1. A target-date fund
A target-date fund is a mutual fund that invests in other mutual funds so you don't have to. It's a one-stop shop. Because a target-date fund is investing in other mutual funds, it provides all the diversification that you need.
In fact, all the things you're supposed to do as an investor — such as making sure your investments are diversified and rebalancing your account — is all taken care of for you.
How to invest in one: If you have a 401(k) or other retirement plan at work, there's a good chance you have access to a target-date fund. About two-thirds of 401(k)s offer one, according to the Investment Company Institute.
If you don't have a workplace plan, then it probably makes sense to open an IRA. You can do that quickly and easily at an online brokerage, and you'll be able to invest in a target-date fund there.
Things to know: Pick the right target-date fund for you. The "date" in its name should match your expected retirement year. It's OK to estimate. The target-date fund is set up to get more conservative over time, as you near retirement. Once you actually get close to retirement — like, five or 10 years out — you should check in with all of your investments to make sure they suit your situation.

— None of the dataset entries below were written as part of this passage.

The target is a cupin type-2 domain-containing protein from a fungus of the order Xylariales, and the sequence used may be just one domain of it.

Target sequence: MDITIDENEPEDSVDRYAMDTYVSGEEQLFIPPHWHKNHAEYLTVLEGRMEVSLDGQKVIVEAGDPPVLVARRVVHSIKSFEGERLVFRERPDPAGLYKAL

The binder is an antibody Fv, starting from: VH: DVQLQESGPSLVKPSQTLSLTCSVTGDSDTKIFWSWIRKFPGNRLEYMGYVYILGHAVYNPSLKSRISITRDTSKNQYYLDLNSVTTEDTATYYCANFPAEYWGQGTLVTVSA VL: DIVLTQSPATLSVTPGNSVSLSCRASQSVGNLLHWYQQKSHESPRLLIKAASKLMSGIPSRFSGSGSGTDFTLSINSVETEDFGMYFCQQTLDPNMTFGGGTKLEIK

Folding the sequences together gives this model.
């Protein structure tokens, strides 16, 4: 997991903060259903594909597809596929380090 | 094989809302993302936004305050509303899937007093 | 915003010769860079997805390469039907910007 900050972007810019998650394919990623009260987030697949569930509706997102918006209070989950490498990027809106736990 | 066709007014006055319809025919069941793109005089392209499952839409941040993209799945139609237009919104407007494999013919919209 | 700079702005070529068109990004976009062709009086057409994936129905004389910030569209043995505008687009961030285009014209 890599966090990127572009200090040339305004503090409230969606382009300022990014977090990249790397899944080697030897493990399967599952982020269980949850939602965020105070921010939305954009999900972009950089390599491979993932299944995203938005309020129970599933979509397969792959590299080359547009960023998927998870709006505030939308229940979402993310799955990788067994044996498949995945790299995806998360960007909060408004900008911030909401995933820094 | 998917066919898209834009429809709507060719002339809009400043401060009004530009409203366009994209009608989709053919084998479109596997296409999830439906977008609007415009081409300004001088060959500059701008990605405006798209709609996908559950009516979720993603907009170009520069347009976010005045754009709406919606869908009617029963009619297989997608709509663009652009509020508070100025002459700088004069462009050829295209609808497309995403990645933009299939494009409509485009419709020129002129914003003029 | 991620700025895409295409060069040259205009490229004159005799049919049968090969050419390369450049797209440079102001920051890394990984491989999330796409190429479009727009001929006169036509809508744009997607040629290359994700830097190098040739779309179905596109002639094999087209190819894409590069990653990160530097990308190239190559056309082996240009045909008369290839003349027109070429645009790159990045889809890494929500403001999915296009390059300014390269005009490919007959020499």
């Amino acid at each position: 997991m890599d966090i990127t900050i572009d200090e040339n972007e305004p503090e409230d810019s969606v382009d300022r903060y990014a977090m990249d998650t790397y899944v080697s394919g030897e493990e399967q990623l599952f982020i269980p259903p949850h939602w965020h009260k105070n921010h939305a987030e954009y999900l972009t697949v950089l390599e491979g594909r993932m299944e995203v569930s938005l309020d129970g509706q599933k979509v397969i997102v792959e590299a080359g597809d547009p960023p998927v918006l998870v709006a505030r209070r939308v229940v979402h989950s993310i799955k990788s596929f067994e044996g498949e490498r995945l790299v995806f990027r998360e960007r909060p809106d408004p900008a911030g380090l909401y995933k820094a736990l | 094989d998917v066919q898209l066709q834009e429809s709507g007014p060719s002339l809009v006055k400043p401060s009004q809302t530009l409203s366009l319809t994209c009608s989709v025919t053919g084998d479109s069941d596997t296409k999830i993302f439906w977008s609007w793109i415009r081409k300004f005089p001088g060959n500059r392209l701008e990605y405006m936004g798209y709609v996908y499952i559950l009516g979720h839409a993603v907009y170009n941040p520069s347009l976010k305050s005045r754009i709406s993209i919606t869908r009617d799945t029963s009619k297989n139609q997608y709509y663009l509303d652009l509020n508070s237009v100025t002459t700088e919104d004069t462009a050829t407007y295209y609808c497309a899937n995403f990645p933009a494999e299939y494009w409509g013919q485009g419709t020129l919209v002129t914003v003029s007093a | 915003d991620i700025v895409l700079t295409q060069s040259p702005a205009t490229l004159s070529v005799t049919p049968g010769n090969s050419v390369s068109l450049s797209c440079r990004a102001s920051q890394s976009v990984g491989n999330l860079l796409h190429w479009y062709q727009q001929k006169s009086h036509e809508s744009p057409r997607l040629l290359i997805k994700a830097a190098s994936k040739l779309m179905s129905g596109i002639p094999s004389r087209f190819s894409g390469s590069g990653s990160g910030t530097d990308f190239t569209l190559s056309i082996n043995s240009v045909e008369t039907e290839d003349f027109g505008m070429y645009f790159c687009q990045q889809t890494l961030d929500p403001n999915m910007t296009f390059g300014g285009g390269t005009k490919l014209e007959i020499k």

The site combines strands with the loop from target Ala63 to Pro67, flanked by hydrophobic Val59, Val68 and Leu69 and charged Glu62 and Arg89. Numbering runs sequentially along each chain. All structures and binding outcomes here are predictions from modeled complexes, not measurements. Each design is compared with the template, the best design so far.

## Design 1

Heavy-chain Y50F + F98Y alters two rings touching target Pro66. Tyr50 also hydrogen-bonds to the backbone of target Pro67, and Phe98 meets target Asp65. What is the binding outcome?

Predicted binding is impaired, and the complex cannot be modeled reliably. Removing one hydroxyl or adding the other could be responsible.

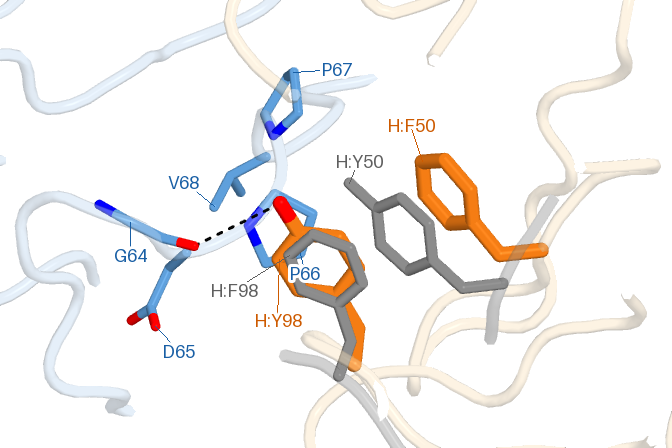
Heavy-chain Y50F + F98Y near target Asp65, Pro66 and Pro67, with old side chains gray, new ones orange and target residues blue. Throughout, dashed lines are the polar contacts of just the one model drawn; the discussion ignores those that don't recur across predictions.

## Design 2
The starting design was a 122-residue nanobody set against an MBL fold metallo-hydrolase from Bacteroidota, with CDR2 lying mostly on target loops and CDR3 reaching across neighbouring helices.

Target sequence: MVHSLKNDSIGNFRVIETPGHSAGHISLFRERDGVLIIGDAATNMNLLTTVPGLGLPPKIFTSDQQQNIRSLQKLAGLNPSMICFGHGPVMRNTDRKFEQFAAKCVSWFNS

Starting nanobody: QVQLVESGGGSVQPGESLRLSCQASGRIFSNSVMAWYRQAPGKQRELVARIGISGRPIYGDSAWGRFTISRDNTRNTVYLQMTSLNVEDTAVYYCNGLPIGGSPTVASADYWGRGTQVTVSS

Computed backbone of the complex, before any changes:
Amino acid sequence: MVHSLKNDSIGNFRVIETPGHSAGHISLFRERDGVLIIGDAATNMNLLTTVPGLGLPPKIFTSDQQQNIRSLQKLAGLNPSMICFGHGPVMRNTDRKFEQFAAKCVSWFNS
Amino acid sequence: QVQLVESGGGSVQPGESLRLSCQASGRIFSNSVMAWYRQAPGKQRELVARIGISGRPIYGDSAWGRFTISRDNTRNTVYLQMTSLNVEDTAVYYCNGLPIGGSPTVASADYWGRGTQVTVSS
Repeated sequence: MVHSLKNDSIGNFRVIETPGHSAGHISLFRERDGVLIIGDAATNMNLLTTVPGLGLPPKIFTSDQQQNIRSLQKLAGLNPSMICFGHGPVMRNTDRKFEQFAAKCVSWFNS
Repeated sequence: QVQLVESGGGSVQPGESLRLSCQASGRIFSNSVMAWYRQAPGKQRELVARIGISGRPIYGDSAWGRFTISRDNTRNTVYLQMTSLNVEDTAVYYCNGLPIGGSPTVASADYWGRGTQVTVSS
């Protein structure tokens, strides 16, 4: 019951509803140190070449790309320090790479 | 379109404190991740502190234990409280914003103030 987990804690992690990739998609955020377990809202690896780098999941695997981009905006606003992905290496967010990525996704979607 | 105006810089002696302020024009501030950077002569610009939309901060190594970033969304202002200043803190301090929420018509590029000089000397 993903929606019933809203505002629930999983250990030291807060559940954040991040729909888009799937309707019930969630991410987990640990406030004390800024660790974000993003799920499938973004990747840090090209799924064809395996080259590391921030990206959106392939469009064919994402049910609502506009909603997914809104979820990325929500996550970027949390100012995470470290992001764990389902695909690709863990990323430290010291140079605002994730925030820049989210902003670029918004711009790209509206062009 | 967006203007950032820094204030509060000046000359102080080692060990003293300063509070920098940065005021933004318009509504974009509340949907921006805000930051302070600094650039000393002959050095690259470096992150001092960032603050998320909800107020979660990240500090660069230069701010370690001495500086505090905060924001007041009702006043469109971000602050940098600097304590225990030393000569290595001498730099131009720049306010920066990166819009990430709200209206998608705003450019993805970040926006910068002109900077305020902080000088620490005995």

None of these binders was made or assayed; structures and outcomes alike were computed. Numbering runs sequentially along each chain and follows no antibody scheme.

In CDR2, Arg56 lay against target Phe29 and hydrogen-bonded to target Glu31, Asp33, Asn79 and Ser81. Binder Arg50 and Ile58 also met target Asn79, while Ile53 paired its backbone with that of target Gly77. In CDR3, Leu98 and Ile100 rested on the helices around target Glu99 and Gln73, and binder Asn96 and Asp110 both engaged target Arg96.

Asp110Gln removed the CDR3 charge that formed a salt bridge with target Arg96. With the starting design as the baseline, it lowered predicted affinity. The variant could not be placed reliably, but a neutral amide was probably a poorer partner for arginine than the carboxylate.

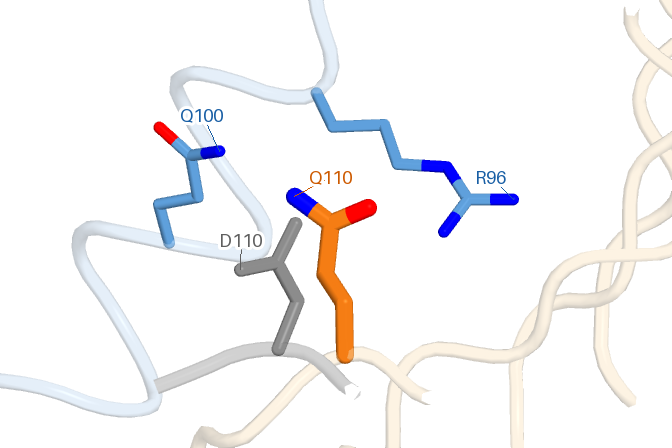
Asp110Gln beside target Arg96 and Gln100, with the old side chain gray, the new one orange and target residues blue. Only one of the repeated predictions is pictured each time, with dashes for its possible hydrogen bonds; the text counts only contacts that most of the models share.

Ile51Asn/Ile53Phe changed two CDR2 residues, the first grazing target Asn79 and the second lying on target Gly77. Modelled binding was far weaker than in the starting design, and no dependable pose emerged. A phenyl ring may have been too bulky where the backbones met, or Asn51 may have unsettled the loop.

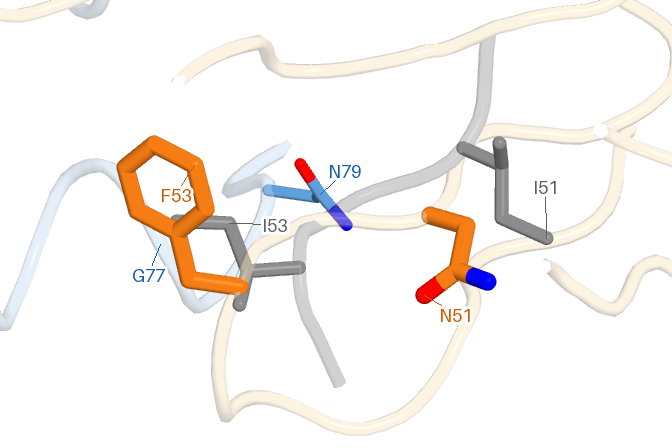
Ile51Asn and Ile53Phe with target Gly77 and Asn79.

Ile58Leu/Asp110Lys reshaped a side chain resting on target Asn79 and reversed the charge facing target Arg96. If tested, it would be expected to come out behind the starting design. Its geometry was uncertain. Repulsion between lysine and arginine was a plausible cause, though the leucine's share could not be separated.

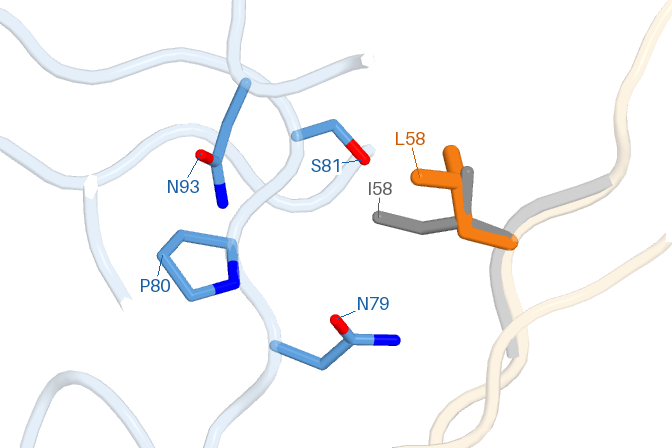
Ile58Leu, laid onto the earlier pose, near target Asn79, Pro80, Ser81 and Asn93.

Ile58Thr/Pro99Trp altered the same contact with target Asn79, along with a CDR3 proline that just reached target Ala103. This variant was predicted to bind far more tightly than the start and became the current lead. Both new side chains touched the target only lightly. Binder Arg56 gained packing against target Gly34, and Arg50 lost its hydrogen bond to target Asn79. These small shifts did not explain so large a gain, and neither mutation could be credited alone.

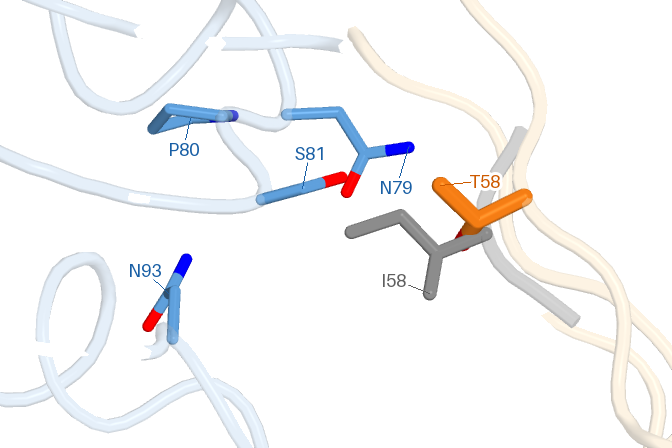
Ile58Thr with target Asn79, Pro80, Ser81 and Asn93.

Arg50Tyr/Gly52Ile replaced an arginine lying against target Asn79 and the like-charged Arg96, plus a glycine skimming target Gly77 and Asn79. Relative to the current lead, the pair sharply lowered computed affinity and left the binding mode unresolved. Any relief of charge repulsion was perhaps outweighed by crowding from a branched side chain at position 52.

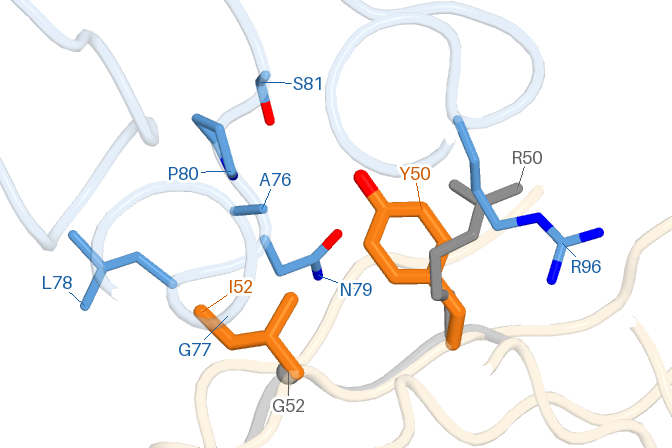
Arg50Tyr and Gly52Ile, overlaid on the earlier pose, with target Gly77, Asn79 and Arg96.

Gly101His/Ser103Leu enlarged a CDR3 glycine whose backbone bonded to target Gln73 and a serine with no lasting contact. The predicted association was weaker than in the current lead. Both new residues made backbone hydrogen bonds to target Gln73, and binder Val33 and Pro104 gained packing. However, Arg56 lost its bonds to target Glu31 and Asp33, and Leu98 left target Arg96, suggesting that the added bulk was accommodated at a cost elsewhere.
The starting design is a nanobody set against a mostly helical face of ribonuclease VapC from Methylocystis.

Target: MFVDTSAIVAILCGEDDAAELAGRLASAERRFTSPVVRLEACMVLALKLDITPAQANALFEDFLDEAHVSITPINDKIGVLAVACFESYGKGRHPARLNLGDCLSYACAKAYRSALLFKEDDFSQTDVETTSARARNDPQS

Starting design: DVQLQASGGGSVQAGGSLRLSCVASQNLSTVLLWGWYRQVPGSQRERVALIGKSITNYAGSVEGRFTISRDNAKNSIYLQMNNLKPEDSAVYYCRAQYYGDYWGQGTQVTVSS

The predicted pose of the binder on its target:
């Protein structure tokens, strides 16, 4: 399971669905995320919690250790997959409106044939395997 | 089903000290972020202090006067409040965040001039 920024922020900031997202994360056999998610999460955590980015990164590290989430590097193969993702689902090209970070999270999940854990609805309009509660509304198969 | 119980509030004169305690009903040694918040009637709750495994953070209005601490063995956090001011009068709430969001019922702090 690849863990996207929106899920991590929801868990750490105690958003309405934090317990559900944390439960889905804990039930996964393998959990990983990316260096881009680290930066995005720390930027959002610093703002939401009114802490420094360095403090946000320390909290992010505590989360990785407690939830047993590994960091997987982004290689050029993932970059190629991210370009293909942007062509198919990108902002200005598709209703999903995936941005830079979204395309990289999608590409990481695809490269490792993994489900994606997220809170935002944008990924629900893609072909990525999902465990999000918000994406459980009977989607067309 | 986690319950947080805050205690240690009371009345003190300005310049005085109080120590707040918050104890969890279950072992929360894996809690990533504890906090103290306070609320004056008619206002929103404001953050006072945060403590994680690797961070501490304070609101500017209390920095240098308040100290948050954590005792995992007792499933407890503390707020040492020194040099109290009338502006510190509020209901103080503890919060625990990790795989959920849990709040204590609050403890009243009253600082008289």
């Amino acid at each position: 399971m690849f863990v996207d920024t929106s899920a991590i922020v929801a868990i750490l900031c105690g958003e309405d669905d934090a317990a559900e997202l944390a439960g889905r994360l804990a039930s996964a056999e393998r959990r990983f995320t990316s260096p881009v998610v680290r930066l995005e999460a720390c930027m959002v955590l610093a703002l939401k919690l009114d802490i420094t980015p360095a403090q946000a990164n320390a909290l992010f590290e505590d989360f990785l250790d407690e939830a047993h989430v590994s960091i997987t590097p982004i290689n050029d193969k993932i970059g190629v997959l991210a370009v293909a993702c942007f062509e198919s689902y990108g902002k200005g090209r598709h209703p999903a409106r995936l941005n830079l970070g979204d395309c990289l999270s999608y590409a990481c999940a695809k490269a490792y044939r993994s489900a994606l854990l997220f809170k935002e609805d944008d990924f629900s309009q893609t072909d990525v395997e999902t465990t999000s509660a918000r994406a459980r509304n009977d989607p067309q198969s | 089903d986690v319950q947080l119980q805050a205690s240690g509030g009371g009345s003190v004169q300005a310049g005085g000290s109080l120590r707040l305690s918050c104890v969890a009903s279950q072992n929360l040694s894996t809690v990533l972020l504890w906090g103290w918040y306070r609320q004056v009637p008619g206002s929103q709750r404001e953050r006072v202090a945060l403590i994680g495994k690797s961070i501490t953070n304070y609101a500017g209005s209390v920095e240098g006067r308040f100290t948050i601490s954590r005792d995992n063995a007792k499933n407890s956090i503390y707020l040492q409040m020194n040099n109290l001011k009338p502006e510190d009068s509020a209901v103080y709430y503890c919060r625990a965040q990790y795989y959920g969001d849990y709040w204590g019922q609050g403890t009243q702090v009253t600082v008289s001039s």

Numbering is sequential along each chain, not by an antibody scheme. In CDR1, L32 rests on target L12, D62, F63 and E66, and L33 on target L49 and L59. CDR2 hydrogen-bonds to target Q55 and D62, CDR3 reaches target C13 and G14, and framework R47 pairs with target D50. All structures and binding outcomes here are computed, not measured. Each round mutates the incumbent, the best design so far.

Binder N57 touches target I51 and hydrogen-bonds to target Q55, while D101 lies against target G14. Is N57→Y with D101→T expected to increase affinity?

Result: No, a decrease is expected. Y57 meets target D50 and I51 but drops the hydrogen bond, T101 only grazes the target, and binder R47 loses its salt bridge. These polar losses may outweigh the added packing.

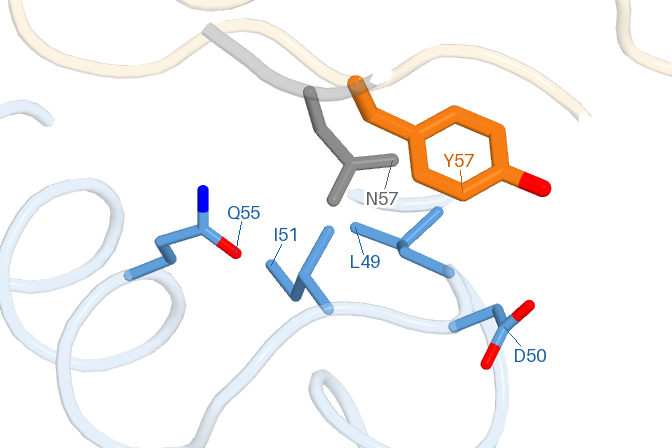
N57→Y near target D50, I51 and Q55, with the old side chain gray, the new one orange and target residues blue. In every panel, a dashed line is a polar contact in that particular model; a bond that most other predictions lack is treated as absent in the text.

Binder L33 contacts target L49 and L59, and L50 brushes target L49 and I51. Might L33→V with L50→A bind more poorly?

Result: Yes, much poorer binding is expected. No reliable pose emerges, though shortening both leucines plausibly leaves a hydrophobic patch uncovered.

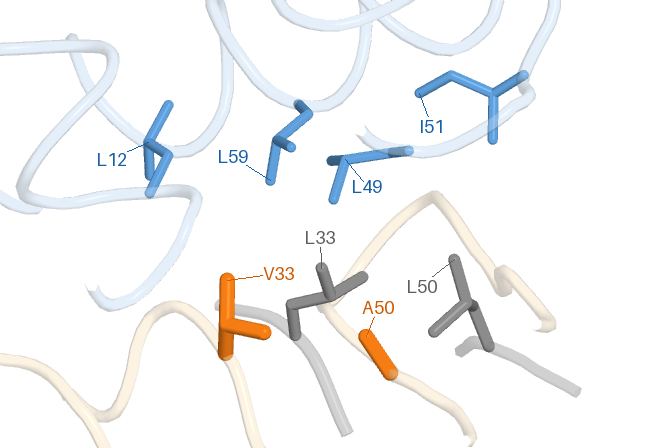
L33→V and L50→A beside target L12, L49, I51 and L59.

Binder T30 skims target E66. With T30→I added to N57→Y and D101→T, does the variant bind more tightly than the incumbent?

Also, be mindful of fees. Some 401(k)s offer access to inexpensive mutual funds, but many don't. How high is too high? If you're paying an expense ratio of 0.66 percent, that's average — and kind of pricey. (Consider that the target-date funds offered by Vanguard Group have an average cost of 0.13 percent.) Anything over 1 percent is definitely too high.
2. A broad-based index mutual fund
Any index mutual fund is, at its heart, on autopilot: It's set up to track a major index, which is itself simply a group of companies. For example, a "total stock market" index fund is going to invest in all of the companies on the U.S. stock market. An index fund is the opposite of an actively managed fund, where a person is researching which companies to buy and sell.